**THE RECORDS**
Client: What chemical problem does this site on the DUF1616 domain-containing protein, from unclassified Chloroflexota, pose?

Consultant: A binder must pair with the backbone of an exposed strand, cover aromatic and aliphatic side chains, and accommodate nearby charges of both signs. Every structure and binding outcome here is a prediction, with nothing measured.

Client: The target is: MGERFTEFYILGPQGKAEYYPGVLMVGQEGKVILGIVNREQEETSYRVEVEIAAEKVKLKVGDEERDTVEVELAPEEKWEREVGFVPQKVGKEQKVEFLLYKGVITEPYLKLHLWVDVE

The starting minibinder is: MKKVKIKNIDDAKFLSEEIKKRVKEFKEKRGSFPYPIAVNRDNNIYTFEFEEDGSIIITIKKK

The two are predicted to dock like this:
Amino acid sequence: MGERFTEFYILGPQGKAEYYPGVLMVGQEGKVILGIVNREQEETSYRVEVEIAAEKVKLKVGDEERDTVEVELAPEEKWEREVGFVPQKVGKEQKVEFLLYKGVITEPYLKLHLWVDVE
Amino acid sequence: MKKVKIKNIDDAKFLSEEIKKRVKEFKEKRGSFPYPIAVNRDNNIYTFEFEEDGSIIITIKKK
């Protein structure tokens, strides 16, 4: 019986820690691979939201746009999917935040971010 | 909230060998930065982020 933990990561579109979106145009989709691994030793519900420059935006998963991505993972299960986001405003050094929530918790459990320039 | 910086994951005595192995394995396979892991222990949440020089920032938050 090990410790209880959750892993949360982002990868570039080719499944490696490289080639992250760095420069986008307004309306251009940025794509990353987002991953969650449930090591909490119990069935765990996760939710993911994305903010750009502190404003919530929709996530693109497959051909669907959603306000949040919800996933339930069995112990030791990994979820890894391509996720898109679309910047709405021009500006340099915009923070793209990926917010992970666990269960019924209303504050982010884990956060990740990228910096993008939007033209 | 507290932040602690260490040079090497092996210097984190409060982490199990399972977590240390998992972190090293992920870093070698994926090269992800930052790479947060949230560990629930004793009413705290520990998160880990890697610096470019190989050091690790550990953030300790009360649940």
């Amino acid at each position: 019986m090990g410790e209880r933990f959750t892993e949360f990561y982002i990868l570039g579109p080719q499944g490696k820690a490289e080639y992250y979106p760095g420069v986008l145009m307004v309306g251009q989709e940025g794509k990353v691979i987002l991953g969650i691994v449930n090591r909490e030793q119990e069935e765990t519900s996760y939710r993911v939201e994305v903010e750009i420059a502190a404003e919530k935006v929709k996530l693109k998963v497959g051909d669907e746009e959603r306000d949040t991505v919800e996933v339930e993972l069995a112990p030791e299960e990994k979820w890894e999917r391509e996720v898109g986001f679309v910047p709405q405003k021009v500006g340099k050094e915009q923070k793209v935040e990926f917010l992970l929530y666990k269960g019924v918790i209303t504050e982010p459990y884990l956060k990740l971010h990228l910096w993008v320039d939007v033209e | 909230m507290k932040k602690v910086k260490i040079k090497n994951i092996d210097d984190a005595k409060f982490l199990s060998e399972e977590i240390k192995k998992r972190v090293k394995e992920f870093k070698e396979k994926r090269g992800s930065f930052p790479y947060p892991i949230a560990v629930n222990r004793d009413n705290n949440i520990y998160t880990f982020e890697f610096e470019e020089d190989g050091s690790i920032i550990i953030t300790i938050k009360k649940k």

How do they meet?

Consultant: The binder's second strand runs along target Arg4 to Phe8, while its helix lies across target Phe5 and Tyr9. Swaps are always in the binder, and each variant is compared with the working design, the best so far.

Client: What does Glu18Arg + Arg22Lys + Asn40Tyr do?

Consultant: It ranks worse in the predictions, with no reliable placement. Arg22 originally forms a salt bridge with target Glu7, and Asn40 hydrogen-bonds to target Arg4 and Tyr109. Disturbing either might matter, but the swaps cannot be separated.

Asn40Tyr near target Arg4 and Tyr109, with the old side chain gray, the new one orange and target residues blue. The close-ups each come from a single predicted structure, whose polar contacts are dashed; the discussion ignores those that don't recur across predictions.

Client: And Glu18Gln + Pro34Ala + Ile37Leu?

**WORK INSTRUCTIONS**
Filter the entries above and copy only the lines that hold "does".

**WRITTEN SOLUTION**
Client: What chemical problem does this site on the DUF1616 domain-containing protein, from unclassified Chloroflexota, pose?
Client: What does Glu18Arg + Arg22Lys + Asn40Tyr do?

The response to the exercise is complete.